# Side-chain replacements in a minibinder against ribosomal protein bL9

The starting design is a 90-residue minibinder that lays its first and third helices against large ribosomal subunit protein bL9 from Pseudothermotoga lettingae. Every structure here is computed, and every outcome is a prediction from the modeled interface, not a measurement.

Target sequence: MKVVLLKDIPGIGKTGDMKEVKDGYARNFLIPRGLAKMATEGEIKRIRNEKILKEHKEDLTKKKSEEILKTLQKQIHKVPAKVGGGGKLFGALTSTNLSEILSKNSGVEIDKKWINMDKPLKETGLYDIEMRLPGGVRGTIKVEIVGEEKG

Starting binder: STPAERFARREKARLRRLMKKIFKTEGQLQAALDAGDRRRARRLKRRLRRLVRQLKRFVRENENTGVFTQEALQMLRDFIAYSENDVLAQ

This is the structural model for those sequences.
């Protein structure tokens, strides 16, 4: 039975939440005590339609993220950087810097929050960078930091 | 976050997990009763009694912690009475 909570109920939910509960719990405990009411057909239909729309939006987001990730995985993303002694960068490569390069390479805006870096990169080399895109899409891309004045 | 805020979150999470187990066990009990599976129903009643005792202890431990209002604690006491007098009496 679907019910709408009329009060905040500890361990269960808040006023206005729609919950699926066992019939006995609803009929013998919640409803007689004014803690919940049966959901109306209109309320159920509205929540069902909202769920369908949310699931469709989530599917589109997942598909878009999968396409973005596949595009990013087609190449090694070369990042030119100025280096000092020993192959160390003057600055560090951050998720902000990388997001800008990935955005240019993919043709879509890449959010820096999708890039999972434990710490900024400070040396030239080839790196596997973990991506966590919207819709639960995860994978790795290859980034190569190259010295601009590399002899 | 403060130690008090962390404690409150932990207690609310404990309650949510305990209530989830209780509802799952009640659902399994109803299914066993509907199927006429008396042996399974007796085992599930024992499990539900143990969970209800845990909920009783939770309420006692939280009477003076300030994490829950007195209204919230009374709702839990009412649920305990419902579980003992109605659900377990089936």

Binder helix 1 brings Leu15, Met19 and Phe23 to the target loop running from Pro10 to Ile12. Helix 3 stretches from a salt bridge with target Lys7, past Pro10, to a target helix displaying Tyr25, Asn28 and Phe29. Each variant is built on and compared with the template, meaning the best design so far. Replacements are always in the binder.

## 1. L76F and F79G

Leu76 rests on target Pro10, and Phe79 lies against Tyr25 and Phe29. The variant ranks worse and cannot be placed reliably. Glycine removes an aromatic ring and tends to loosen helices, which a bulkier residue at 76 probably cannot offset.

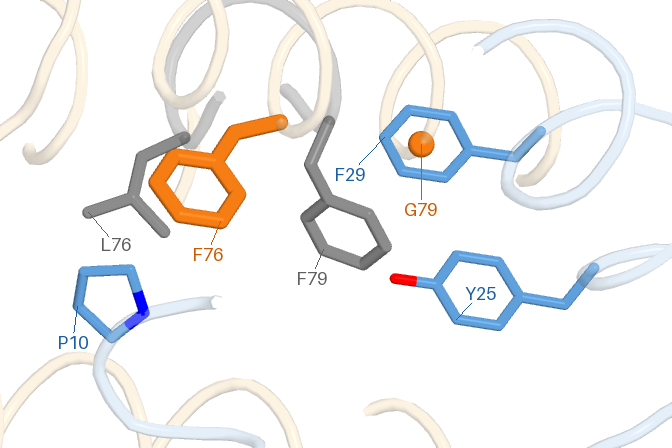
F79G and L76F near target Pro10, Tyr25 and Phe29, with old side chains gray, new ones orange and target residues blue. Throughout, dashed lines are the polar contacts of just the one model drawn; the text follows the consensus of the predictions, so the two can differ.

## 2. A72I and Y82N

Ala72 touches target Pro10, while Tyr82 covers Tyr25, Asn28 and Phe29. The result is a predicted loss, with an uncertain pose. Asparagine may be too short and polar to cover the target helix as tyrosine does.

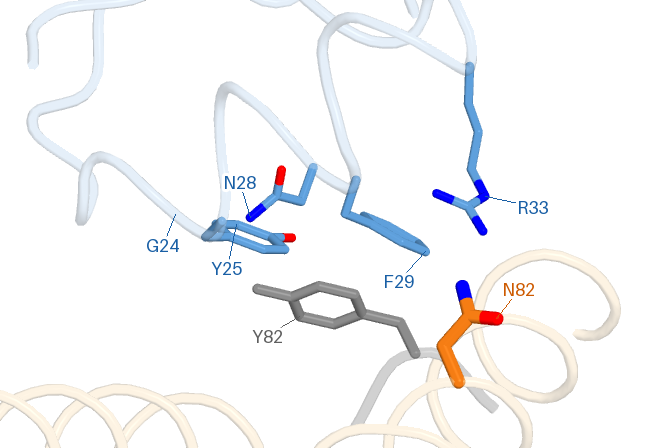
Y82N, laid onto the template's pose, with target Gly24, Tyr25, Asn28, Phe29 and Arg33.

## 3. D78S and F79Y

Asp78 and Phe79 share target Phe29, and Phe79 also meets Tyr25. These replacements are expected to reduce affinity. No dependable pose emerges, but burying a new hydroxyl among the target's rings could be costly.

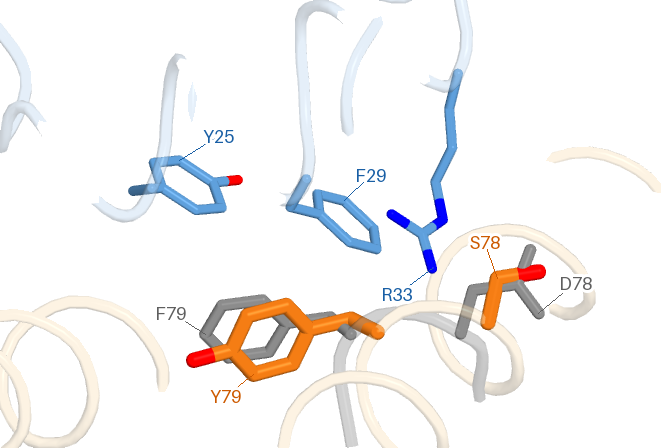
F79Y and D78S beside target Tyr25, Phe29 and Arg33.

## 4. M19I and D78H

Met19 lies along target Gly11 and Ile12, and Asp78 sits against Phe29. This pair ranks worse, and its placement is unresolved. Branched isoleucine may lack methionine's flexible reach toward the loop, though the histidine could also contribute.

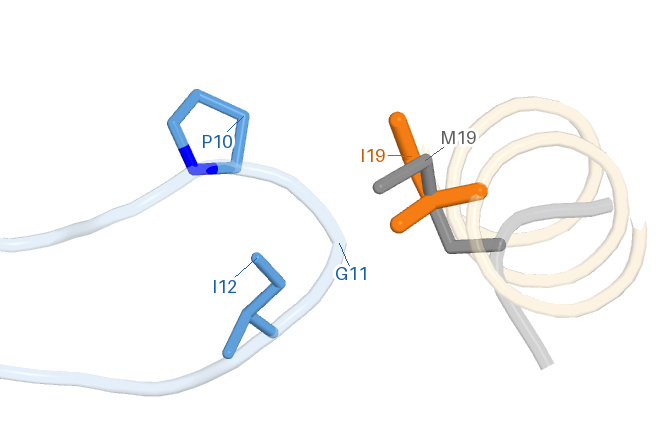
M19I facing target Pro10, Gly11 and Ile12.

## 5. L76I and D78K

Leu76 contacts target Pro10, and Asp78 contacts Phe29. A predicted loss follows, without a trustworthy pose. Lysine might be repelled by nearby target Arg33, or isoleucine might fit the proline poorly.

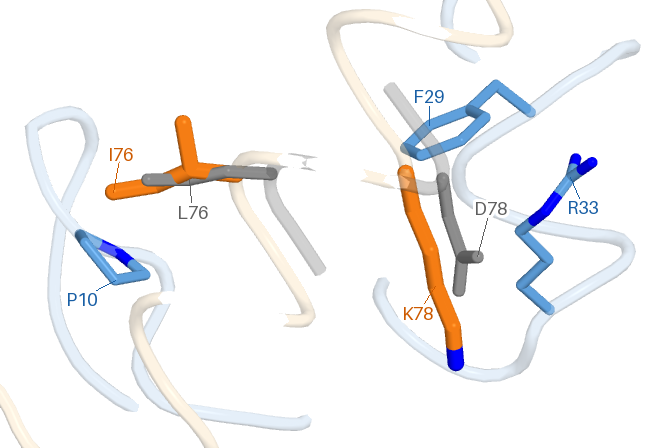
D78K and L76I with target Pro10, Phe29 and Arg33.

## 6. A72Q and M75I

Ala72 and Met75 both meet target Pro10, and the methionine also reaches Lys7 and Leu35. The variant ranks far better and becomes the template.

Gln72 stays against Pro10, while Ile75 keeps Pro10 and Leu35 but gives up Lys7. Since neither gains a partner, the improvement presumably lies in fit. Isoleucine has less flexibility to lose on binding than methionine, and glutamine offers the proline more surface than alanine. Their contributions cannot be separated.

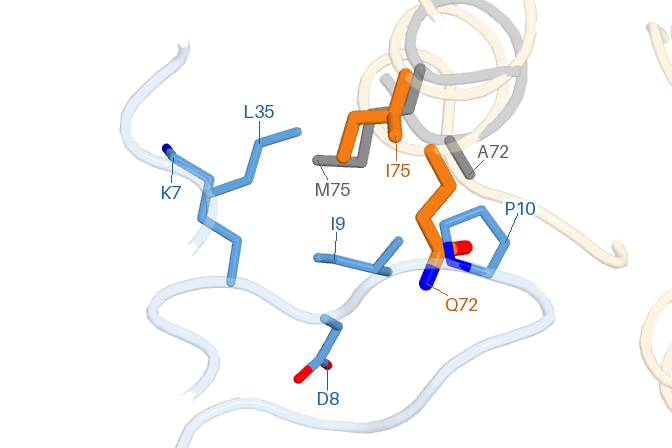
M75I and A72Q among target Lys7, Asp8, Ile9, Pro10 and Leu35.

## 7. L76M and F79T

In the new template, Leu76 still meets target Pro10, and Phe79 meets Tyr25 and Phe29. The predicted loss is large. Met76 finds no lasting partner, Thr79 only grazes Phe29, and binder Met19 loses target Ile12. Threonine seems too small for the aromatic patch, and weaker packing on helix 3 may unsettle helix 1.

########

**ACTIVITY**. Which part of the entries opens with the line containing "Y82N, laid onto" and closes with the line containing "## 4. M19I and D78H"? Output that part exactly, ends included, pictures excluded.

**RESULT OF THIS TASK**.
Y82N, laid onto the template's pose, with target Gly24, Tyr25, Asn28, Phe29 and Arg33.

## 3. D78S and F79Y

Asp78 and Phe79 share target Phe29, and Phe79 also meets Tyr25. These replacements are expected to reduce affinity. No dependable pose emerges, but burying a new hydroxyl among the target's rings could be costly.

F79Y and D78S beside target Tyr25, Phe29 and Arg33.

## 4. M19I and D78H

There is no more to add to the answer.